As to the revised version, it sounds like it boils down to "you had to be there" as the excuse. I think, in so far as the rogue agent using torture in the field on a captured prisoner, this is correct. We can still reasonably disagree that their judgment was correct and could argue that merit or demerit of that case and its particulars in a court room or a Congressional hearing or some like forum. But those rogue agents weren't the ones targeted for investigation by the OPR. "Their" lawyers were. The people who are supposed to provide dispassionate advice on whether their actions could be interpreted as a violation of the law or not. I don't think we can reasonably approve of state empowered actors removed from the emotion and tension of that terrible situation being face to face with a man who wants to kill American citizens and knows (with a certainty which we never have possessed) how or where they might do it next, that we can construct an appropriate legal architecture to protect the men in the room from "doing whatever they feel they need to do" that would protect the men who are abused in that room from being abused with malice and impunity rather than with the understanding that it would have to be justified at some later date and held to account. It would seem more appropriate to let the American public decide this after the fact in accordance with the established laws of our country and those international treaties which we have ratified on the subject of torture and let our ideals govern over our passions and values.

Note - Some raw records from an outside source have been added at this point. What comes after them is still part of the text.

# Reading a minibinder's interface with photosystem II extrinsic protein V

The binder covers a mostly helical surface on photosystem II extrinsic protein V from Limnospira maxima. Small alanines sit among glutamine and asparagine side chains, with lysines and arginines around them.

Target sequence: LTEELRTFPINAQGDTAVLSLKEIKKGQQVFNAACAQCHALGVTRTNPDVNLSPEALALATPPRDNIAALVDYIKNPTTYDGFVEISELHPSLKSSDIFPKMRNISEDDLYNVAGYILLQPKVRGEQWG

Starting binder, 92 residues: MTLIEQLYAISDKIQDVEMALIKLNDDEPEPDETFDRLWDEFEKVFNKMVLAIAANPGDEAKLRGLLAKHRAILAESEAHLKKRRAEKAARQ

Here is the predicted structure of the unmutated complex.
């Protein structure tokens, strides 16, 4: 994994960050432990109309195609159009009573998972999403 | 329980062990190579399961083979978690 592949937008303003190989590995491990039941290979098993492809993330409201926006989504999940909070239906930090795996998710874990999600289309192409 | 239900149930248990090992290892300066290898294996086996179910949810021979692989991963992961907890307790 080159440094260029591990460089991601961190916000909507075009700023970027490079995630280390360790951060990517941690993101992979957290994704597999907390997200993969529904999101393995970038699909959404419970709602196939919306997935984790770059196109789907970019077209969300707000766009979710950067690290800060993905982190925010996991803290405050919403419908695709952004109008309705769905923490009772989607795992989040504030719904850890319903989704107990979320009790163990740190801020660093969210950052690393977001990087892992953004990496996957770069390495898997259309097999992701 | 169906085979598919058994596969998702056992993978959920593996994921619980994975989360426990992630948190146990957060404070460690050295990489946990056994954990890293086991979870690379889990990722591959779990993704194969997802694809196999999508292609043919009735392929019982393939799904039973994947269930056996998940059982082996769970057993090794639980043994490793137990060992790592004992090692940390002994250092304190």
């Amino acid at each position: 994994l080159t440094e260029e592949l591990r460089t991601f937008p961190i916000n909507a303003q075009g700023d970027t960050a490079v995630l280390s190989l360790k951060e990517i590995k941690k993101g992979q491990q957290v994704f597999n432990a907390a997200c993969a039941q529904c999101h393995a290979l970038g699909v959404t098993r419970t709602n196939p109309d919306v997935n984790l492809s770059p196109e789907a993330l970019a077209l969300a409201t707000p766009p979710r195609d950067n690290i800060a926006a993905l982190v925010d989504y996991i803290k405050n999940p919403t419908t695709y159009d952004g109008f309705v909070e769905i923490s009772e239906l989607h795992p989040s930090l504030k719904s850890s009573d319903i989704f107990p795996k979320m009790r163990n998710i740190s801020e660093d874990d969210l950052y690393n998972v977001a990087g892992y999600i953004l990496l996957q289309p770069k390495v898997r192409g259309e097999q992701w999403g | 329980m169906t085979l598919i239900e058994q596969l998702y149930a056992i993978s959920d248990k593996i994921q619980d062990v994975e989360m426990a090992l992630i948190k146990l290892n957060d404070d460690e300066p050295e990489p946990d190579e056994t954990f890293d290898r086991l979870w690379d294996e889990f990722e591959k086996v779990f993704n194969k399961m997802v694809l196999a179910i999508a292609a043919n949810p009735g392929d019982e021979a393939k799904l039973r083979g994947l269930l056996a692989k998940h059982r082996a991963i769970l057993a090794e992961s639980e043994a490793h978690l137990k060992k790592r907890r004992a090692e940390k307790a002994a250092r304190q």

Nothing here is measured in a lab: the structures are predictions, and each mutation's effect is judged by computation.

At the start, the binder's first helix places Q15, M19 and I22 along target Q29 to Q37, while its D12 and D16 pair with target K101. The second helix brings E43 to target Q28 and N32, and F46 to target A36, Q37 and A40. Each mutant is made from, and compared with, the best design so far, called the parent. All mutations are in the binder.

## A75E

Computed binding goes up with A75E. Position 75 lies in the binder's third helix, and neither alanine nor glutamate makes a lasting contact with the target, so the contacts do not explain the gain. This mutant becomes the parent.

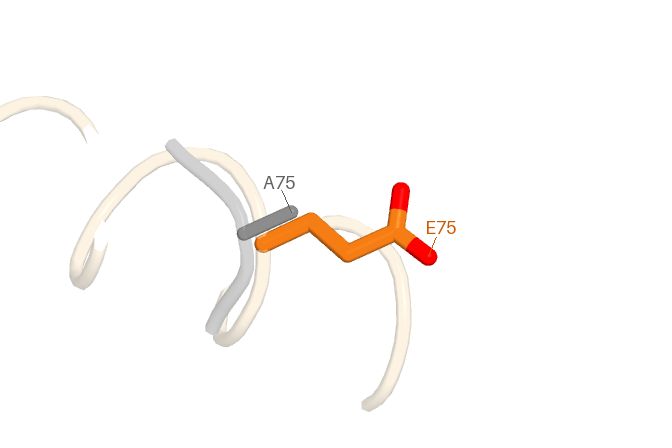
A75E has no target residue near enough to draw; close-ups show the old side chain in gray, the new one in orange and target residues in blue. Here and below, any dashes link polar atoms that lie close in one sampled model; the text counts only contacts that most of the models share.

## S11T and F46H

Yoo's argument, rather than the OPR's justification of it, appears instead to be something like "we don't know what 'is' is". Which was laughable when Clinton tried it (over something far more humorous than the dark and twisted world of John Yoo). We perfectly well knew what was and wasn't torture in the legal sense because we had tried or attempted to try people in a court of law for doing many of the things we did. We even tried some of the Americans who did them at Abu Ghraib. You don't need to be Eric Blair to describe and figure out these things.